Some organizations have created one CISO position with visibility and accountability over both the IT and OT security environments, “or they’ve created a dotted-line counterpart between the CISO and a person with operational authority over industrial automation control systems [IACS] or SCADA security,” London adds. “Those two individuals are talking regularly, creating threat reporting that reflects threats to both environments along with consequence analysis,” Lang says.

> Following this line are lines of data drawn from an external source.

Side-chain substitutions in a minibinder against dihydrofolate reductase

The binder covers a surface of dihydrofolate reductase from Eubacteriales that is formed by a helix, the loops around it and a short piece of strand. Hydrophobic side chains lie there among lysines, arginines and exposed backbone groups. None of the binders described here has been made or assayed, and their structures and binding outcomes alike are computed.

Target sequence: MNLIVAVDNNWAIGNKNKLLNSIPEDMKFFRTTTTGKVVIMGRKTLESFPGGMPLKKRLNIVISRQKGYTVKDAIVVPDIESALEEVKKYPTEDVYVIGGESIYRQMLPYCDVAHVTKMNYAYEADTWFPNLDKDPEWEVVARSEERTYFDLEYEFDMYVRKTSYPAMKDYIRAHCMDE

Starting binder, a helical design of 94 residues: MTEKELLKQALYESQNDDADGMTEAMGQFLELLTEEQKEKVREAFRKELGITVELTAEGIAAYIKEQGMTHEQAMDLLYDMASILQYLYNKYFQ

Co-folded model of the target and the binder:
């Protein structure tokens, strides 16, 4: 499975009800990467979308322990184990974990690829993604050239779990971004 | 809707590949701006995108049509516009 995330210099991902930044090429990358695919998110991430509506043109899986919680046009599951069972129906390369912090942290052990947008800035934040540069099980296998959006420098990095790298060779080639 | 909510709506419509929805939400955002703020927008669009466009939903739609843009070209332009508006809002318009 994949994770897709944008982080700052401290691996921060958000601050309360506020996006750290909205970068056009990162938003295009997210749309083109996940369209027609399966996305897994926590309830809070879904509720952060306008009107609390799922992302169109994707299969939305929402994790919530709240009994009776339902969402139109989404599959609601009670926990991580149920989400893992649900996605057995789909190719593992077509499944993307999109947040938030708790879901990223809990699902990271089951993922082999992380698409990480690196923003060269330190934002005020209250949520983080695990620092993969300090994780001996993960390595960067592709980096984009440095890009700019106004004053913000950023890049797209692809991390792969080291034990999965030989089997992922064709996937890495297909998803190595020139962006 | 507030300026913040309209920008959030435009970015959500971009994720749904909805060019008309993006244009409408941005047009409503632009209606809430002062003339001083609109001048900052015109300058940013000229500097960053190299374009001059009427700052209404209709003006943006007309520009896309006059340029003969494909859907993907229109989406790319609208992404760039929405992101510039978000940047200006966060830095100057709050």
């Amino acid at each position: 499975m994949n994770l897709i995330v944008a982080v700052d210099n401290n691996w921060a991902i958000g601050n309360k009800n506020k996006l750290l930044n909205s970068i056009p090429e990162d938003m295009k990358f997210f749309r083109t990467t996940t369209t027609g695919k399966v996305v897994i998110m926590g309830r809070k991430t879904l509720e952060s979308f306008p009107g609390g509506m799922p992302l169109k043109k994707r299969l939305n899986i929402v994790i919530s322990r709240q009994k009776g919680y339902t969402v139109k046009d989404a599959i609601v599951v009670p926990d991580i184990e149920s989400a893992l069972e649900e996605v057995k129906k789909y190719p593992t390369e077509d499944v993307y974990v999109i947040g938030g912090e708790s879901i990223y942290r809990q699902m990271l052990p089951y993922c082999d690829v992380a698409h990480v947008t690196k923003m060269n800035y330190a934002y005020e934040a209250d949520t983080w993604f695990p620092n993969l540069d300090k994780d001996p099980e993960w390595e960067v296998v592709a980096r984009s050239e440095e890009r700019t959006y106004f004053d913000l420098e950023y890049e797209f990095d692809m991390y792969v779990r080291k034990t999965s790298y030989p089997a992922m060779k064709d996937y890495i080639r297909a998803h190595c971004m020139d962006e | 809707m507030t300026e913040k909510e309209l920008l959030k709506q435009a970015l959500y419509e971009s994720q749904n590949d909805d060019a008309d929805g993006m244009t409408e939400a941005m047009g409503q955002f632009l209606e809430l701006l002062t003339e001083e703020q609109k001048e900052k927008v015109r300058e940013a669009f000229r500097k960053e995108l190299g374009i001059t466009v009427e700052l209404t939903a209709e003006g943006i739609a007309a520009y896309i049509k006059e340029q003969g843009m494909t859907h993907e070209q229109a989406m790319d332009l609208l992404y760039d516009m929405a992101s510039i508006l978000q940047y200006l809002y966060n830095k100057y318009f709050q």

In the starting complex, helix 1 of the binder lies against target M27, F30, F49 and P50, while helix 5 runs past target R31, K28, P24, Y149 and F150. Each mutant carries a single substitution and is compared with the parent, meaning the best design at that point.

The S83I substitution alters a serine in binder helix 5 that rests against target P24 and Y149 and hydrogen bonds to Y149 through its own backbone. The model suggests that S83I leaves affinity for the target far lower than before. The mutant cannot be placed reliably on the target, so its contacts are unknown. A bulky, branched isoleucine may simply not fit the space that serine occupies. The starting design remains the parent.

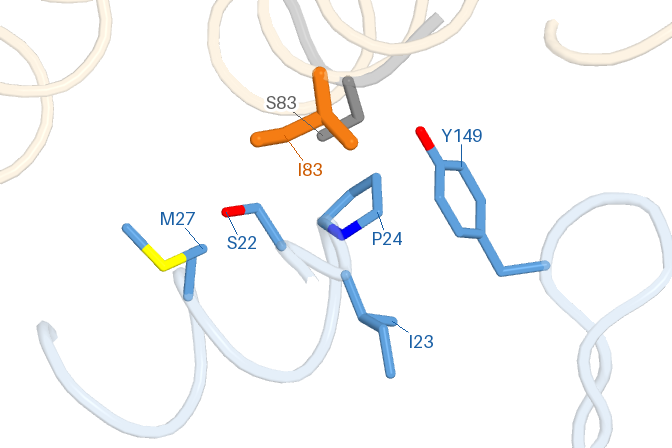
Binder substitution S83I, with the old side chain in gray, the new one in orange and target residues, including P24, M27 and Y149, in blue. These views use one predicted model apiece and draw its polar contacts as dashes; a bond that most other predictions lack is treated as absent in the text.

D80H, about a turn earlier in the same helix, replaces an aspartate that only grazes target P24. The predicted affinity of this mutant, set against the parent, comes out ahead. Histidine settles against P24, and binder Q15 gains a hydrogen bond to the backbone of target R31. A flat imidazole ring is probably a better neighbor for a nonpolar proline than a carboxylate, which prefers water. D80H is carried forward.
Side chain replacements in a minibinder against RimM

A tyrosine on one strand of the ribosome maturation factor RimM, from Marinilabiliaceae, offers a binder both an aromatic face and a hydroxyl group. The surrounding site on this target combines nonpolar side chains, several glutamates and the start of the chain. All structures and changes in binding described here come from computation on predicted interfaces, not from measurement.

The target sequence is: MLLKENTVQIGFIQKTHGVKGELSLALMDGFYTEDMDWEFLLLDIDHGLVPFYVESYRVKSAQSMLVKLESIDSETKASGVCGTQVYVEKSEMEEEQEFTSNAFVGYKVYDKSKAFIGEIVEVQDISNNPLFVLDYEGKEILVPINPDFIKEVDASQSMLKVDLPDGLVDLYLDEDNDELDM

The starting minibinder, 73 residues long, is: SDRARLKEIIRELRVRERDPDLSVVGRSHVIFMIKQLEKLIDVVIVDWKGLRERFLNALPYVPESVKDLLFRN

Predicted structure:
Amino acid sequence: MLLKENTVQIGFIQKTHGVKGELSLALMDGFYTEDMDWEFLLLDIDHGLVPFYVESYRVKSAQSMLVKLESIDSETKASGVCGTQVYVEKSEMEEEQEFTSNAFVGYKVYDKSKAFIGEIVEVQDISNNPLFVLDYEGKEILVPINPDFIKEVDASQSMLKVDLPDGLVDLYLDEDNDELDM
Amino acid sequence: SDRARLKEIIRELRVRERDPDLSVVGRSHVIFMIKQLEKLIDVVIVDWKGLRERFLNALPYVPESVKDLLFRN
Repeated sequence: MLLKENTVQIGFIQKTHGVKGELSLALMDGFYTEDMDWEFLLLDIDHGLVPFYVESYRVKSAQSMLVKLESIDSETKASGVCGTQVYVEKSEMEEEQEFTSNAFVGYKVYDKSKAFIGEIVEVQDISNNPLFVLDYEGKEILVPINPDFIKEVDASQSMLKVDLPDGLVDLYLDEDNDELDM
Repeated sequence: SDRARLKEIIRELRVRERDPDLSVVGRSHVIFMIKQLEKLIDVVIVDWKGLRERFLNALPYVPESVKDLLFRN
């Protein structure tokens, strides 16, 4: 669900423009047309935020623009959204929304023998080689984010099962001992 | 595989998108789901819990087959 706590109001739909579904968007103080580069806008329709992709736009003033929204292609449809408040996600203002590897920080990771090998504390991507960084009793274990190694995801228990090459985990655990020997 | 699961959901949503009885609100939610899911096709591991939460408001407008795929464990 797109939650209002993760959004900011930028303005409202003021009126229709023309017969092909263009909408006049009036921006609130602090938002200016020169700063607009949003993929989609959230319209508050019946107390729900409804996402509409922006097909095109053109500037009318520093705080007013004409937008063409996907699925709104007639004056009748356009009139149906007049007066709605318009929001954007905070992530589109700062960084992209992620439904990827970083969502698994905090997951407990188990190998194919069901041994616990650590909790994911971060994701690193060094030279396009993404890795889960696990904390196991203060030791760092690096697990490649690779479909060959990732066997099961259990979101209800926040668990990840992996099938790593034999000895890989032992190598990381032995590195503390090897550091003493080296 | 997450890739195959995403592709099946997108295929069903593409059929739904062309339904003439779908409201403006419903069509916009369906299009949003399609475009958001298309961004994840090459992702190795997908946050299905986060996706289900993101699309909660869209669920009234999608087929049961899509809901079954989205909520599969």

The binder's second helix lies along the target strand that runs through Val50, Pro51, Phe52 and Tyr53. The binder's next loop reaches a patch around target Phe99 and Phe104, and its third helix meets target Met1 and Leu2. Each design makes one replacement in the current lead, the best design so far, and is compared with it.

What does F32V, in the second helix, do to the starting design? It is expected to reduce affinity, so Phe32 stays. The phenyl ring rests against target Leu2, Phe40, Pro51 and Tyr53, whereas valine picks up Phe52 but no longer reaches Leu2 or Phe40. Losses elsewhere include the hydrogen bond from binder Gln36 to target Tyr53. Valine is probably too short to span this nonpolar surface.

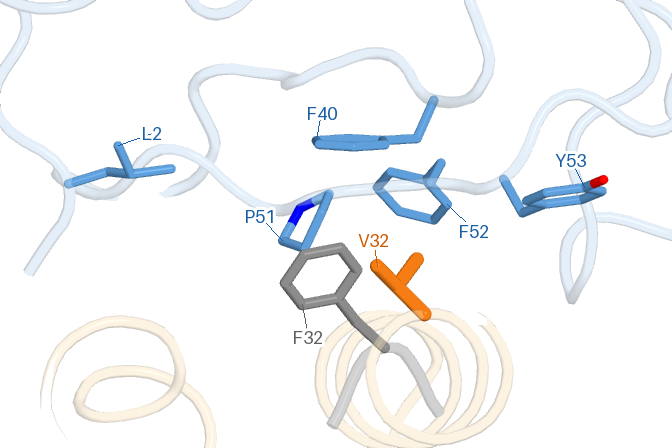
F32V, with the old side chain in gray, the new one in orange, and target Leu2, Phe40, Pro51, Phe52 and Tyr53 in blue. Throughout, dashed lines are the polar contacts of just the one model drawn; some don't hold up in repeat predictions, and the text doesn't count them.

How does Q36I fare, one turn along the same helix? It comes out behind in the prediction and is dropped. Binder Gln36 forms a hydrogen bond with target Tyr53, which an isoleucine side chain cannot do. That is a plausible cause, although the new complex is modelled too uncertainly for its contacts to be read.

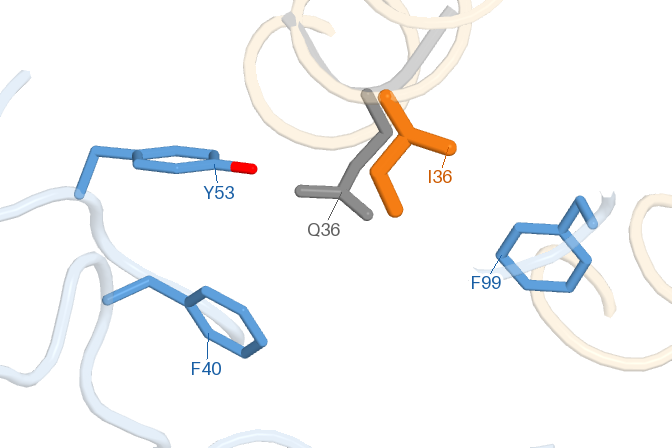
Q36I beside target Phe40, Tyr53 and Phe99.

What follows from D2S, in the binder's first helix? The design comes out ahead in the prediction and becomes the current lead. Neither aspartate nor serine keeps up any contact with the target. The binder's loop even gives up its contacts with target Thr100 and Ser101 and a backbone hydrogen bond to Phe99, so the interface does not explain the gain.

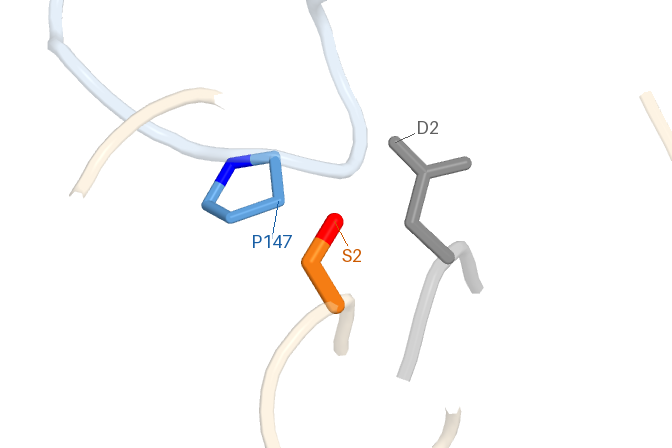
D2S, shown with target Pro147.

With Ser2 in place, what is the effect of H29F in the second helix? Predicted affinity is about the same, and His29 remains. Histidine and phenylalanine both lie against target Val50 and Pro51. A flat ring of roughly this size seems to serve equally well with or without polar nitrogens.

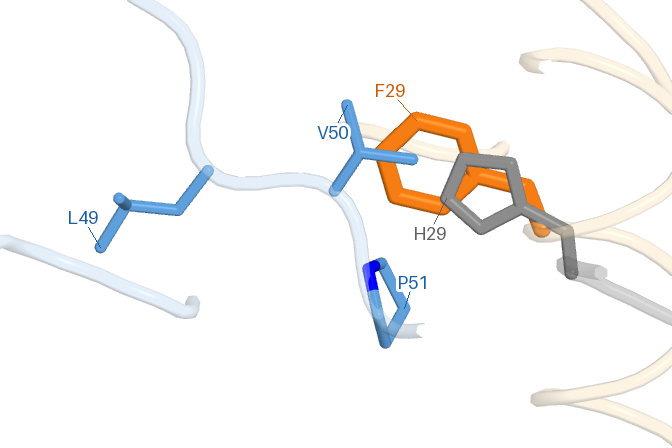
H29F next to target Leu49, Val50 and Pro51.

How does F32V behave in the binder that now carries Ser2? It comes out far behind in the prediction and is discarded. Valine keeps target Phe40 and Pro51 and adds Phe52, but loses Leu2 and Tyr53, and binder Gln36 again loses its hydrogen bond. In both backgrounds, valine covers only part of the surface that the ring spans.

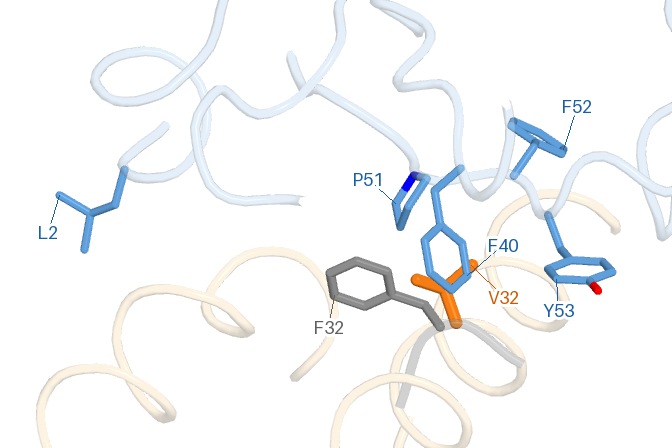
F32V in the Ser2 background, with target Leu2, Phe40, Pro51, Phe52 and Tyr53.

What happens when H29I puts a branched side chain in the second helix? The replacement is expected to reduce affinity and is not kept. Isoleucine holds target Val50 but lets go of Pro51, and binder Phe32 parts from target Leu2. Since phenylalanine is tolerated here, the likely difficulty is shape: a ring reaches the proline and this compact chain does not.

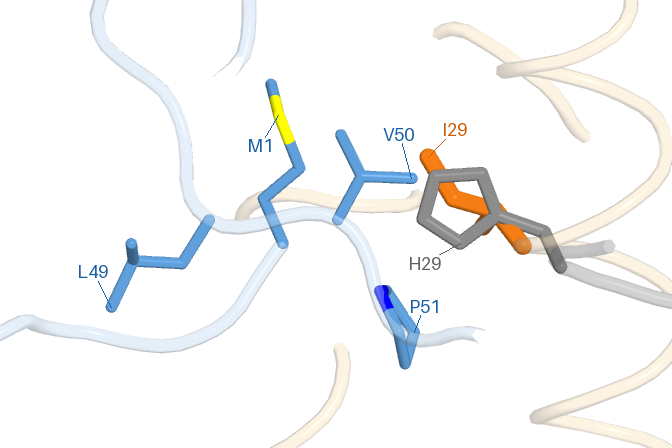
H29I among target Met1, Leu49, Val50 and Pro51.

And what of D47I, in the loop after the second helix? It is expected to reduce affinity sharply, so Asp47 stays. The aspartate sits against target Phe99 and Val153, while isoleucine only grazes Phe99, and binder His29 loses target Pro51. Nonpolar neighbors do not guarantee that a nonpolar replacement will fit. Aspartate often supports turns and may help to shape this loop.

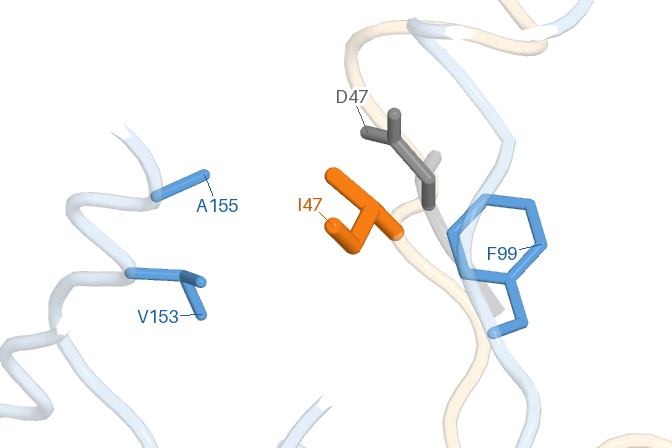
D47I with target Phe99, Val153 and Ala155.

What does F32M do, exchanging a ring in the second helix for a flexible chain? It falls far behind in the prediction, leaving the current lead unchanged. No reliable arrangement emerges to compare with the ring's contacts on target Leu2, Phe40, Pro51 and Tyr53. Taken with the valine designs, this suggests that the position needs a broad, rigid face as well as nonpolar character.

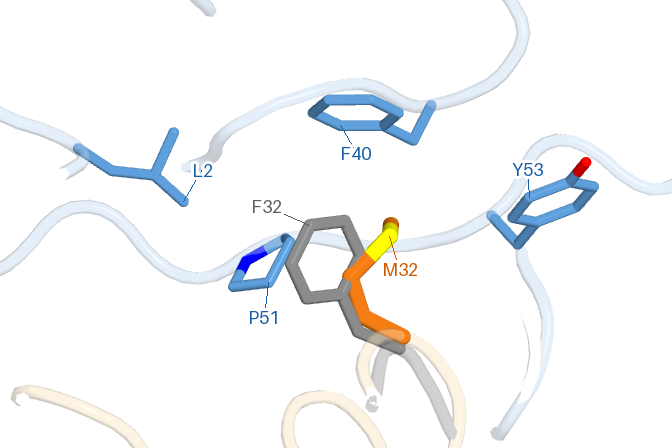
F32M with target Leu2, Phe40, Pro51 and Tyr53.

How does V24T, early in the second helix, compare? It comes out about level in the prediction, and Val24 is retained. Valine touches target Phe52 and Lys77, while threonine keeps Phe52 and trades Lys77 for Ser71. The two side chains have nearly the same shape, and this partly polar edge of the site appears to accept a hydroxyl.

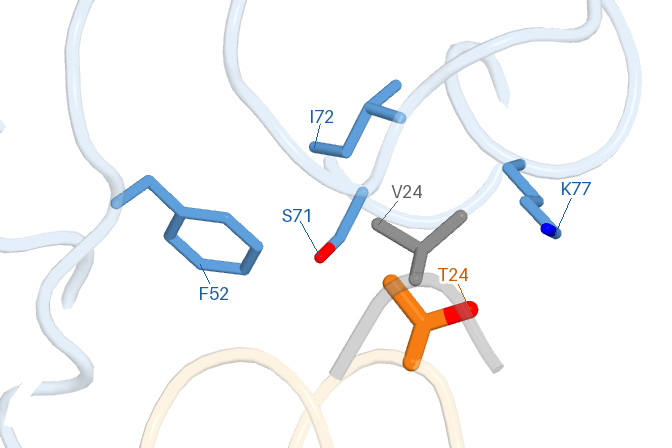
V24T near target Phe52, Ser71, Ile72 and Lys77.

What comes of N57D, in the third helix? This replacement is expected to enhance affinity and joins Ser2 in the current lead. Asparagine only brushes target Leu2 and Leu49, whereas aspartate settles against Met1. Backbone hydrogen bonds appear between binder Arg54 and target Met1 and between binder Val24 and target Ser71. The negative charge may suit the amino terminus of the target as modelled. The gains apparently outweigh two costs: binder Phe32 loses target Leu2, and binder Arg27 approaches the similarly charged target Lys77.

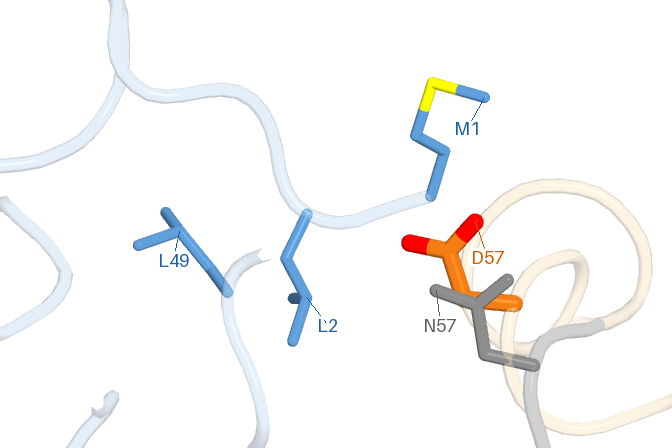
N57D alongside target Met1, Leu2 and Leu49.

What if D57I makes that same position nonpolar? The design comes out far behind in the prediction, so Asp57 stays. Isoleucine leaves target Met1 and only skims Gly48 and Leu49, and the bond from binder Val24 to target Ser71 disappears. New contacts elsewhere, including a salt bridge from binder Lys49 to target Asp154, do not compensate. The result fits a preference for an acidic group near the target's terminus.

Schneider Electric took a different approach and created a network of about 200 cyber leaders in each factory supported by protection, monitoring and detection technologies, and a security operation center augmented by cyber industrial experts. Going a step further, SANS believes the entire OT workforce should be included in all security awareness campaigns and educational programs, not just enterprise workers.

An industrial DMZ

The industrial demilitarized zone, recommended as an addition to popular industrial architecture frameworks such as the Purdue Enterprise Reference Architecture (PERA), also known as the Purdue Model, is an interconnect zone between IT and OT systems. This zone typically holds a jump host for secure remote access to industrial control systems. When network access is not permitted directly between the enterprise and the plant, but data and services are required to be shared between the zones, the industrial DMZ provides architecture for the secure transport of data, including remote access servers and mirrored services. 

Shared visibility through kill chain analysis and attack frameworks

New industrial tools have been introduced in the last six months to bring more visibility and actionable security options to IT/OT convergence. Systems engineering company MITRE released a framework for cyber attacks on industrial control systems in January, with a knowledge base of the tactics and techniques that cyber adversaries use when attacking the industrial control systems. 

It uses the standard threat framework and kill chain, from reconnaissance, to initial entry, persistence, and lateral movement used to achieve the threat actor’s ultimate objectives and organizes a set of actions against each of those steps for the OT environment. Security teams can map the tools and technologies that they already have in place to the actual threat behavior. It also maps the organization’s activities to specific threat actors who might be targeting them.

This could help create a shared kill-chain approach, including helping establish a standard language for security teams to use as they report incidents, London says. 

Creating standards and alliances

“Sharing of best practice that take place in alliances is really valuable — a virtuous cycle of shaping demand, and vendors can deliver within consistent boundaries,” Lang says. The Operational Technology Cyber Security Alliance (OTCSA), a new global alliance focused on cybersecurity, launched in October 2019 to help companies address the OT security challenges that continue to put operations, and consequently, business at risk.

Today half the OT organizations surveyed by SANS have an OT/IT convergence strategy that they are implementing or have completed, and another 33% are developing an OT/IT convergence strategy. The success of their convergence strategy, however, may require being more accepting of risk, Lang says. “Loosening of risk tolerance precedes maturity of IT/OT convergence,” Lang says. “It’s a scary concept, but the technology is there to support it — and security is getting its due attention right now.”